• ACTION ITEM:
The response has to reproduce all entries exactly while excluding their pictures.

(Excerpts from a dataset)
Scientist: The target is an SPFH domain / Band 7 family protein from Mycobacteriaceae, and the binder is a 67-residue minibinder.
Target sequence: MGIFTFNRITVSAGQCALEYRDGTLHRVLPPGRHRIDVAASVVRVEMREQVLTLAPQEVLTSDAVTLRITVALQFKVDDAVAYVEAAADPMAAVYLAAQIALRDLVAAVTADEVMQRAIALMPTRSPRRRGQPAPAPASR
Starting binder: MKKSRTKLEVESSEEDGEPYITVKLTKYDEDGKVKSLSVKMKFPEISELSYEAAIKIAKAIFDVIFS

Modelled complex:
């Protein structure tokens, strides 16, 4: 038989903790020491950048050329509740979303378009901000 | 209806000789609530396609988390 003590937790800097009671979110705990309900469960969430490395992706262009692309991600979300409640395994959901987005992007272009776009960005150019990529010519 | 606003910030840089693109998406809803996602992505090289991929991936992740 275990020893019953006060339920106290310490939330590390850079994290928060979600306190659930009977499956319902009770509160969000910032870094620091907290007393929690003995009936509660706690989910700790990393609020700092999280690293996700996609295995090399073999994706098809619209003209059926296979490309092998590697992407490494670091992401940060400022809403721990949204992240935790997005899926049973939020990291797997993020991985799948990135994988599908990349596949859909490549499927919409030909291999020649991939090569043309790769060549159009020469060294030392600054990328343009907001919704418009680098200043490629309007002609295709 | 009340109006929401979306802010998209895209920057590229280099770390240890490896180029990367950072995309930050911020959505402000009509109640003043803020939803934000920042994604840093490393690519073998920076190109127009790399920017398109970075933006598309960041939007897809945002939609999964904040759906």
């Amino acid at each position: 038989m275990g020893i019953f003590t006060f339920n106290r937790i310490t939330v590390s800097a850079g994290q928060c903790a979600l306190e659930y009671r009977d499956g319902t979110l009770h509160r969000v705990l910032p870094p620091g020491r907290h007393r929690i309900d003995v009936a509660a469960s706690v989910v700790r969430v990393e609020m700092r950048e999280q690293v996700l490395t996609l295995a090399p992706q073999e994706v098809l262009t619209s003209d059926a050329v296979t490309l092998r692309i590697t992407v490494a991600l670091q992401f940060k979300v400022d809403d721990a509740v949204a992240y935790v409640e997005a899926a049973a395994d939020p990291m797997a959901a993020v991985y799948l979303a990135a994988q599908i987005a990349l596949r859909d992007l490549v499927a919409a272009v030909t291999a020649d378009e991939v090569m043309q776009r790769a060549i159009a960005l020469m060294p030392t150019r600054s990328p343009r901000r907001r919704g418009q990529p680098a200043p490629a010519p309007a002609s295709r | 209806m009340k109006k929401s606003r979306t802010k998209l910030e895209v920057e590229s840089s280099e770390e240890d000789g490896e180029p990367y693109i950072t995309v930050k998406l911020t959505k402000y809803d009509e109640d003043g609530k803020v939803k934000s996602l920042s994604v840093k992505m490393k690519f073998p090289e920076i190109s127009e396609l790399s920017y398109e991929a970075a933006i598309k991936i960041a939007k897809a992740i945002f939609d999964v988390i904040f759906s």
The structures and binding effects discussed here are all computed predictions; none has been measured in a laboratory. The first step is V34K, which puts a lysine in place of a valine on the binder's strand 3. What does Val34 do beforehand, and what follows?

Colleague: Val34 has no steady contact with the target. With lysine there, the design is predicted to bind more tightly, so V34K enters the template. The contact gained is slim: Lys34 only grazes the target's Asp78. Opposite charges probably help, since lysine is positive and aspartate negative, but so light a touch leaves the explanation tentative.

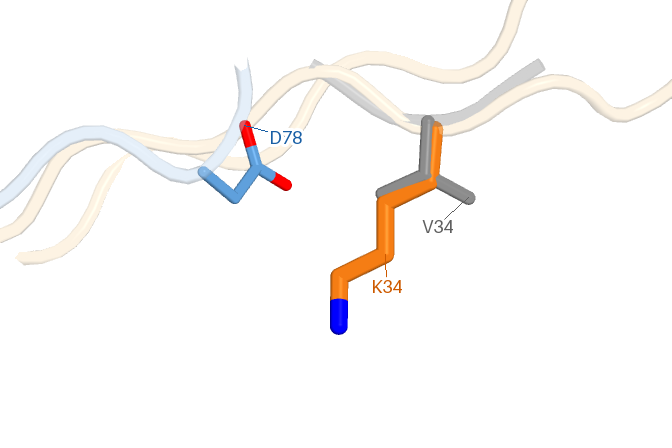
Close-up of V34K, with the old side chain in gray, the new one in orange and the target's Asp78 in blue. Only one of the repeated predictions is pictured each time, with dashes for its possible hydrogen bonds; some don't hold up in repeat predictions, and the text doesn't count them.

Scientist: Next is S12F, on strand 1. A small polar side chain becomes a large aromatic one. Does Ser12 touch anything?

• ANSWER TO THE PROBLEM:
Scientist: The target is an SPFH domain / Band 7 family protein from Mycobacteriaceae, and the binder is a 67-residue minibinder.
Target sequence: MGIFTFNRITVSAGQCALEYRDGTLHRVLPPGRHRIDVAASVVRVEMREQVLTLAPQEVLTSDAVTLRITVALQFKVDDAVAYVEAAADPMAAVYLAAQIALRDLVAAVTADEVMQRAIALMPTRSPRRRGQPAPAPASR
Starting binder: MKKSRTKLEVESSEEDGEPYITVKLTKYDEDGKVKSLSVKMKFPEISELSYEAAIKIAKAIFDVIFS

Modelled complex:
């Protein structure tokens, strides 16, 4: 038989903790020491950048050329509740979303378009901000 | 209806000789609530396609988390 003590937790800097009671979110705990309900469960969430490395992706262009692309991600979300409640395994959901987005992007272009776009960005150019990529010519 | 606003910030840089693109998406809803996602992505090289991929991936992740 275990020893019953006060339920106290310490939330590390850079994290928060979600306190659930009977499956319902009770509160969000910032870094620091907290007393929690003995009936509660706690989910700790990393609020700092999280690293996700996609295995090399073999994706098809619209003209059926296979490309092998590697992407490494670091992401940060400022809403721990949204992240935790997005899926049973939020990291797997993020991985799948990135994988599908990349596949859909490549499927919409030909291999020649991939090569043309790769060549159009020469060294030392600054990328343009907001919704418009680098200043490629309007002609295709 | 009340109006929401979306802010998209895209920057590229280099770390240890490896180029990367950072995309930050911020959505402000009509109640003043803020939803934000920042994604840093490393690519073998920076190109127009790399920017398109970075933006598309960041939007897809945002939609999964904040759906």
């Amino acid at each position: 038989m275990g020893i019953f003590t006060f339920n106290r937790i310490t939330v590390s800097a850079g994290q928060c903790a979600l306190e659930y009671r009977d499956g319902t979110l009770h509160r969000v705990l910032p870094p620091g020491r907290h007393r929690i309900d003995v009936a509660a469960s706690v989910v700790r969430v990393e609020m700092r950048e999280q690293v996700l490395t996609l295995a090399p992706q073999e994706v098809l262009t619209s003209d059926a050329v296979t490309l092998r692309i590697t992407v490494a991600l670091q992401f940060k979300v400022d809403d721990a509740v949204a992240y935790v409640e997005a899926a049973a395994d939020p990291m797997a959901a993020v991985y799948l979303a990135a994988q599908i987005a990349l596949r859909d992007l490549v499927a919409a272009v030909t291999a020649d378009e991939v090569m043309q776009r790769a060549i159009a960005l020469m060294p030392t150019r600054s990328p343009r901000r907001r919704g418009q990529p680098a200043p490629a010519p309007a002609s295709r | 209806m009340k109006k929401s606003r979306t802010k998209l910030e895209v920057e590229s840089s280099e770390e240890d000789g490896e180029p990367y693109i950072t995309v930050k998406l911020t959505k402000y809803d009509e109640d003043g609530k803020v939803k934000s996602l920042s994604v840093k992505m490393k690519f073998p090289e920076i190109s127009e396609l790399s920017y398109e991929a970075a933006i598309k991936i960041a939007k897809a992740i945002f939609d999964v988390i904040f759906s």
The structures and binding effects discussed here are all computed predictions; none has been measured in a laboratory. The first step is V34K, which puts a lysine in place of a valine on the binder's strand 3. What does Val34 do beforehand, and what follows?

Colleague: Val34 has no steady contact with the target. With lysine there, the design is predicted to bind more tightly, so V34K enters the template. The contact gained is slim: Lys34 only grazes the target's Asp78. Opposite charges probably help, since lysine is positive and aspartate negative, but so light a touch leaves the explanation tentative.

Close-up of V34K, with the old side chain in gray, the new one in orange and the target's Asp78 in blue. Only one of the repeated predictions is pictured each time, with dashes for its possible hydrogen bonds; some don't hold up in repeat predictions, and the text doesn't count them.

Scientist: Next is S12F, on strand 1. A small polar side chain becomes a large aromatic one. Does Ser12 touch anything?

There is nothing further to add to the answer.